In my 30-plus years of experience in Boston’s C-suites and boardrooms, the most effective responses don’t focus on the final decision point. They focus upstream. That is precisely why I started my cross-cultural networking group, Get Konnected!.
The idea was simple: creating regular, sustained exposure between established leaders and emerging talent builds trust and familiarity long before promotions are on the line. That approach has produced measurable results in Boston institutions, including companies like Eastern Bank and American Tower that had historically struggled to diversify leadership.
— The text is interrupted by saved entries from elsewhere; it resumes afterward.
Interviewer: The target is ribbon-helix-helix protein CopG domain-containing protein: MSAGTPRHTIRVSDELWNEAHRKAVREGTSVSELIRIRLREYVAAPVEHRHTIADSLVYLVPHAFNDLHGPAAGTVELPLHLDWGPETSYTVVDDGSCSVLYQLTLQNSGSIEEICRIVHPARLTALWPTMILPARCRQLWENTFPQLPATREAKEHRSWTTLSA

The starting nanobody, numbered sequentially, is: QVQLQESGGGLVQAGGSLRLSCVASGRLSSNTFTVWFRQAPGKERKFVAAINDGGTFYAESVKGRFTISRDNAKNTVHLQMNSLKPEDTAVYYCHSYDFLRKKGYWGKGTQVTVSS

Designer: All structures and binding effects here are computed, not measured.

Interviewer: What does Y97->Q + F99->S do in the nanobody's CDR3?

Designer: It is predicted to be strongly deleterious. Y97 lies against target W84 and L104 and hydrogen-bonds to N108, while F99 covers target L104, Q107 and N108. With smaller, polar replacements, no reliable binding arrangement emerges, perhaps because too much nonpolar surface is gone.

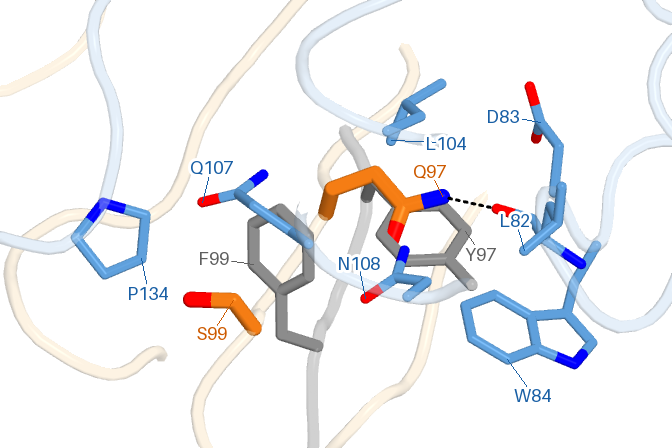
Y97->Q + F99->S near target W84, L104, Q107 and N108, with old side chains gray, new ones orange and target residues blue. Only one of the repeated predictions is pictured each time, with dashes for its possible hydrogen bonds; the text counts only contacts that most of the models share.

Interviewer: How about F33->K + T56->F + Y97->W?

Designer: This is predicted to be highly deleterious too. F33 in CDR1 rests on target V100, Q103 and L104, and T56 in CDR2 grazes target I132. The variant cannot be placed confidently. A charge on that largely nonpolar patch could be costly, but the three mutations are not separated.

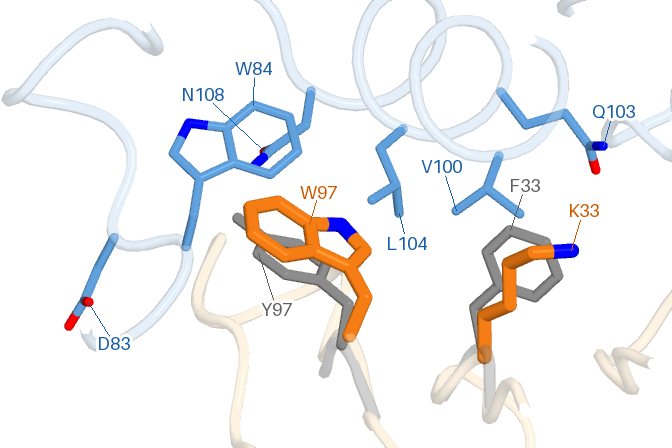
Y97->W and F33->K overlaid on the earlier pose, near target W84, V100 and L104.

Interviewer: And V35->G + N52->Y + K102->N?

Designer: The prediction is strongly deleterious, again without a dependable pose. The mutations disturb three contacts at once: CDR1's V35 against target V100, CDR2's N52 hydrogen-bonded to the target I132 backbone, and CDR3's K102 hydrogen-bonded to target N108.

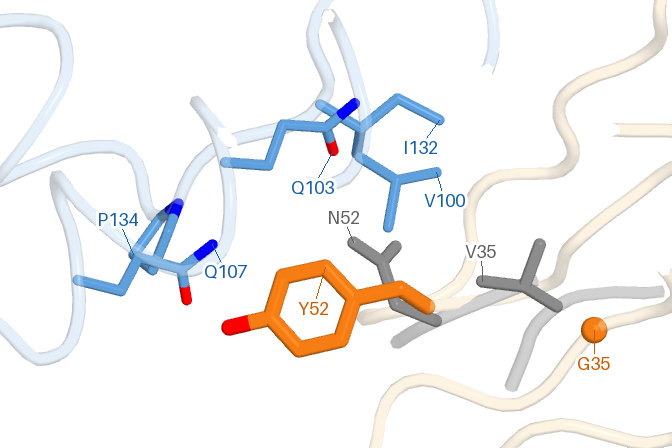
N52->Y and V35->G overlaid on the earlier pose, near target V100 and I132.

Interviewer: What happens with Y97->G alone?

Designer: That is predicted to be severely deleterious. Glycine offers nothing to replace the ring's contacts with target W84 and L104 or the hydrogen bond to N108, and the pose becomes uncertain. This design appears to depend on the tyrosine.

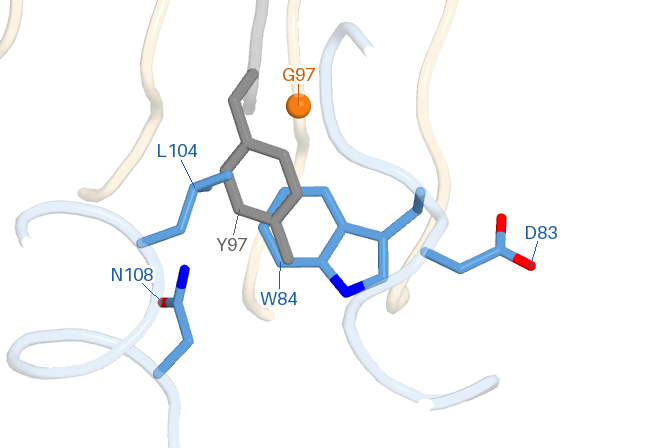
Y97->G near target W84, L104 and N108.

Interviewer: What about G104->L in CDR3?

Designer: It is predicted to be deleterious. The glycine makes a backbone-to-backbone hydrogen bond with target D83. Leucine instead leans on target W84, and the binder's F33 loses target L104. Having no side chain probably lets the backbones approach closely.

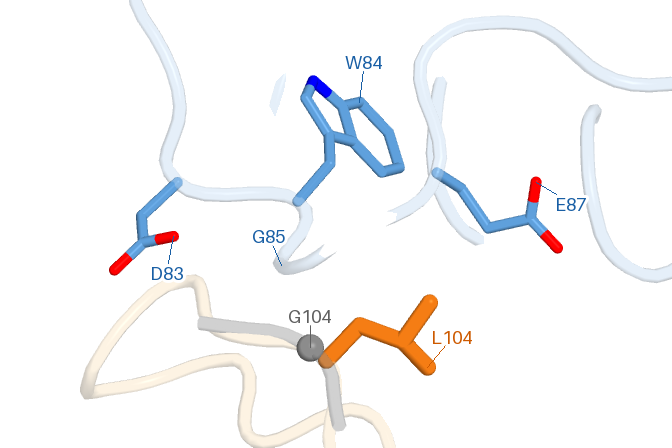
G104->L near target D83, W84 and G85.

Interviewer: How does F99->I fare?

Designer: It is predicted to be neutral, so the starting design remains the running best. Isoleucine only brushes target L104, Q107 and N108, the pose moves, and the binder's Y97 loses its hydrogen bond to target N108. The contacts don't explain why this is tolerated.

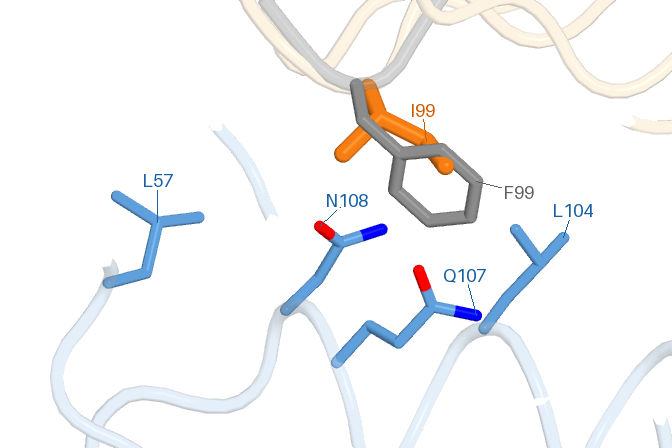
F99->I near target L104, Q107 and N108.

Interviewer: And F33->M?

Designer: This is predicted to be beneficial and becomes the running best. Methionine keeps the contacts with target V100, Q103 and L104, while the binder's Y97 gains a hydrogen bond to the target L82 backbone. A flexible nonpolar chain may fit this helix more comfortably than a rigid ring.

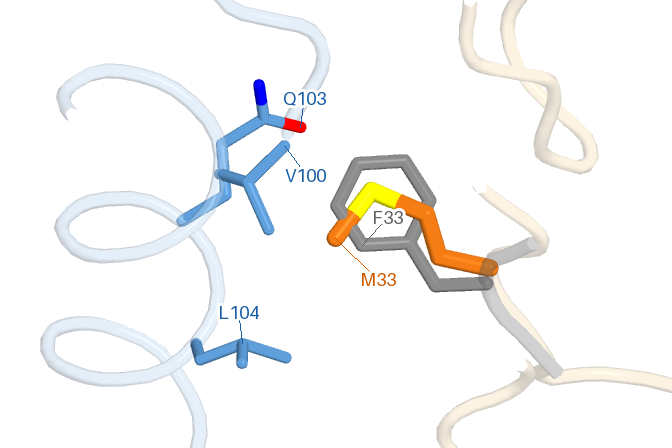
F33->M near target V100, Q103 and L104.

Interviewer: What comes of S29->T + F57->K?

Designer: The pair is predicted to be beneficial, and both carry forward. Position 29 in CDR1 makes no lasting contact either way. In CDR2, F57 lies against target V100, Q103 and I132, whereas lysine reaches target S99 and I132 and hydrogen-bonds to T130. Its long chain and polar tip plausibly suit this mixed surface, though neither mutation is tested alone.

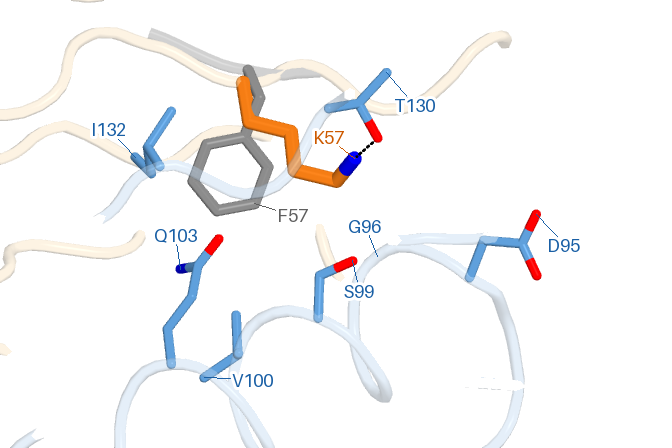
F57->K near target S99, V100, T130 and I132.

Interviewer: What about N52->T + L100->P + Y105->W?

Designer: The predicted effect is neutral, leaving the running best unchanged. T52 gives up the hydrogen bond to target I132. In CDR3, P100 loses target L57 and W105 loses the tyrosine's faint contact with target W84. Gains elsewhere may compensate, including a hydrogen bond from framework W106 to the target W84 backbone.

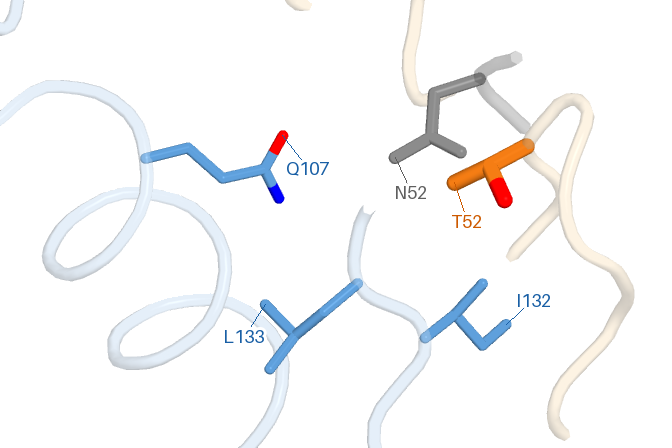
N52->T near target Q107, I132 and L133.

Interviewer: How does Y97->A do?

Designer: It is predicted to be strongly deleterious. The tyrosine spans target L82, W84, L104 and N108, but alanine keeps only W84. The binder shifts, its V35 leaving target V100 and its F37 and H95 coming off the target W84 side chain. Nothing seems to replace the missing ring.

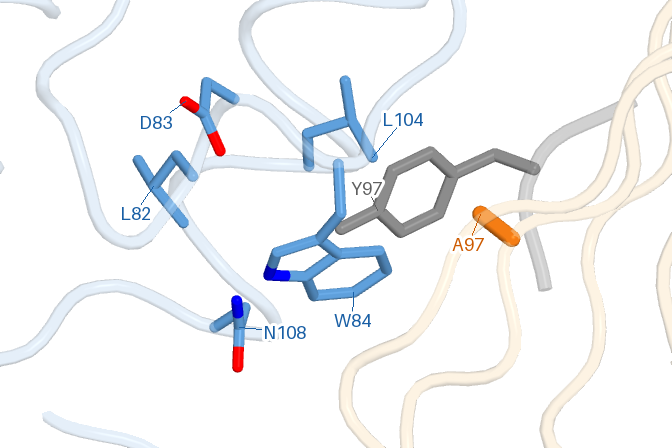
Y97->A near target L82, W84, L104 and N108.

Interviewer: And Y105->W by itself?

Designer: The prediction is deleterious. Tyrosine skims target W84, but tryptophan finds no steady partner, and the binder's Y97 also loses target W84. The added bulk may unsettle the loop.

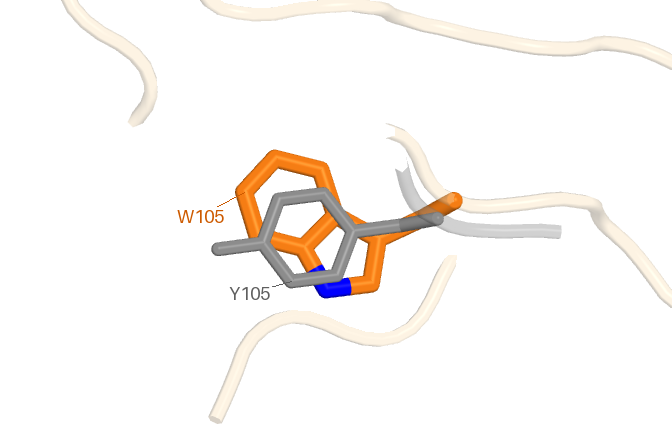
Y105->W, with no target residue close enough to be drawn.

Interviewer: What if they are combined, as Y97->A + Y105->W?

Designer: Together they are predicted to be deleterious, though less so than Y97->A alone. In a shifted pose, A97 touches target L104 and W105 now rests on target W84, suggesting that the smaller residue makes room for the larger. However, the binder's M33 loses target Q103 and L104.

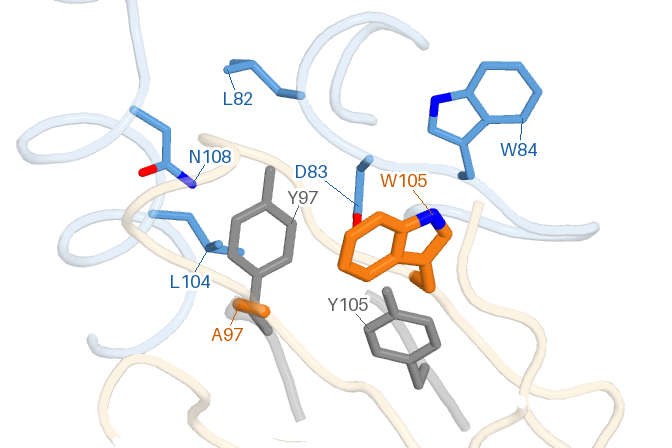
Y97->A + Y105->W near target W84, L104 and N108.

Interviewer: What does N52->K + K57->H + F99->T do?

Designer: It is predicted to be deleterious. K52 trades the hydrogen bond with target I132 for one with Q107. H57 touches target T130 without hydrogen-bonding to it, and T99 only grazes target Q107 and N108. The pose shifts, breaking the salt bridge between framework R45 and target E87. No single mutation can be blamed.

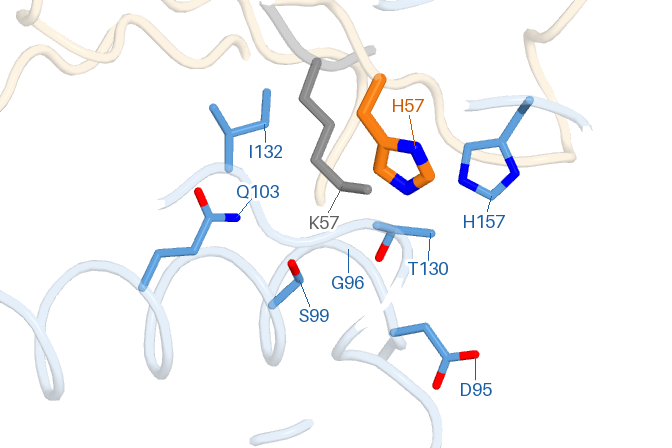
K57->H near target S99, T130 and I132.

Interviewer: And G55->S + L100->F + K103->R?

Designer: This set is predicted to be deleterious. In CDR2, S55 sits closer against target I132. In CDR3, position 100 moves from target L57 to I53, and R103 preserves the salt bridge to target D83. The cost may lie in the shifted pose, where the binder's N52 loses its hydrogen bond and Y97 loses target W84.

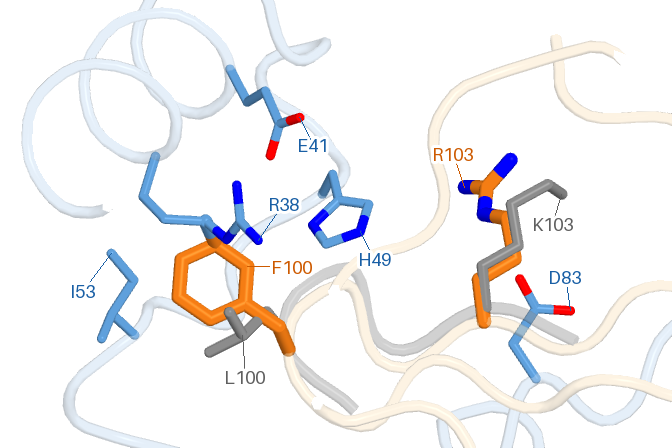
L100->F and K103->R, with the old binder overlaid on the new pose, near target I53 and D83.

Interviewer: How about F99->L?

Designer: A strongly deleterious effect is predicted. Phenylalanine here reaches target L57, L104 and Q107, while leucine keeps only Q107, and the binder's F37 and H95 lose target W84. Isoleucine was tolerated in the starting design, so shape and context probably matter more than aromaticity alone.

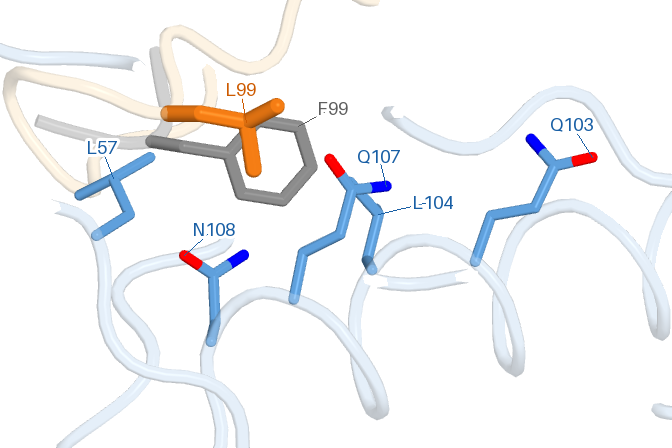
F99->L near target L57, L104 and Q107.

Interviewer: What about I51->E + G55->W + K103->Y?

If the NFL wants the Rooney Rule to work as intended—or simply to avoid its annual media lashing—it should focus on owners, not teams, for whom trust is built socially, not transactionally. Indeed, Patriots owner Robert Kraft has long been known for cultivating unusually close personal relationships with players – through philanthropy, his “Touchdown in Israel” trips, and other ways that build trust, loyalty and familiarity.
Instead of focusing almost exclusively on interview requirements, the league could expand the Rooney Rule to place greater emphasis on ownership exposure and relationship-building outside hiring cycles. That could mean structured, off-season leadership forums involving owners and coordinator-level candidates – or better tracking of developmental opportunities that bring ownership into the process earlier.
By the time a leadership interview takes place, as Eastern Bank CEO Bob Rivers has argued, an owner shouldn’t be meeting a candidate for the first or second time. They should already know that person – how they think, lead, and perform under pressure.
Boston has learned, slowly and imperfectly, that inclusion doesn’t happen at the finish line.
As the Patriots once again take center stage in the Super Bowl, it’s worth remembering that sustained excellence rarely comes from last-minute decisions. It comes from institutions and leaders who invest in pipelines and relationships long before the spotlight arrives.
Colette A.M. Phillips is president and CEO of Colette Phillips Communications, Inc., a communications and inclusion-focused consulting firm, and the author of the book The Includers: The 7 Traits of Culturally Savvy Anti-Racist Leaders. She is a member of the CommonWealth Beacon editorial advisory board.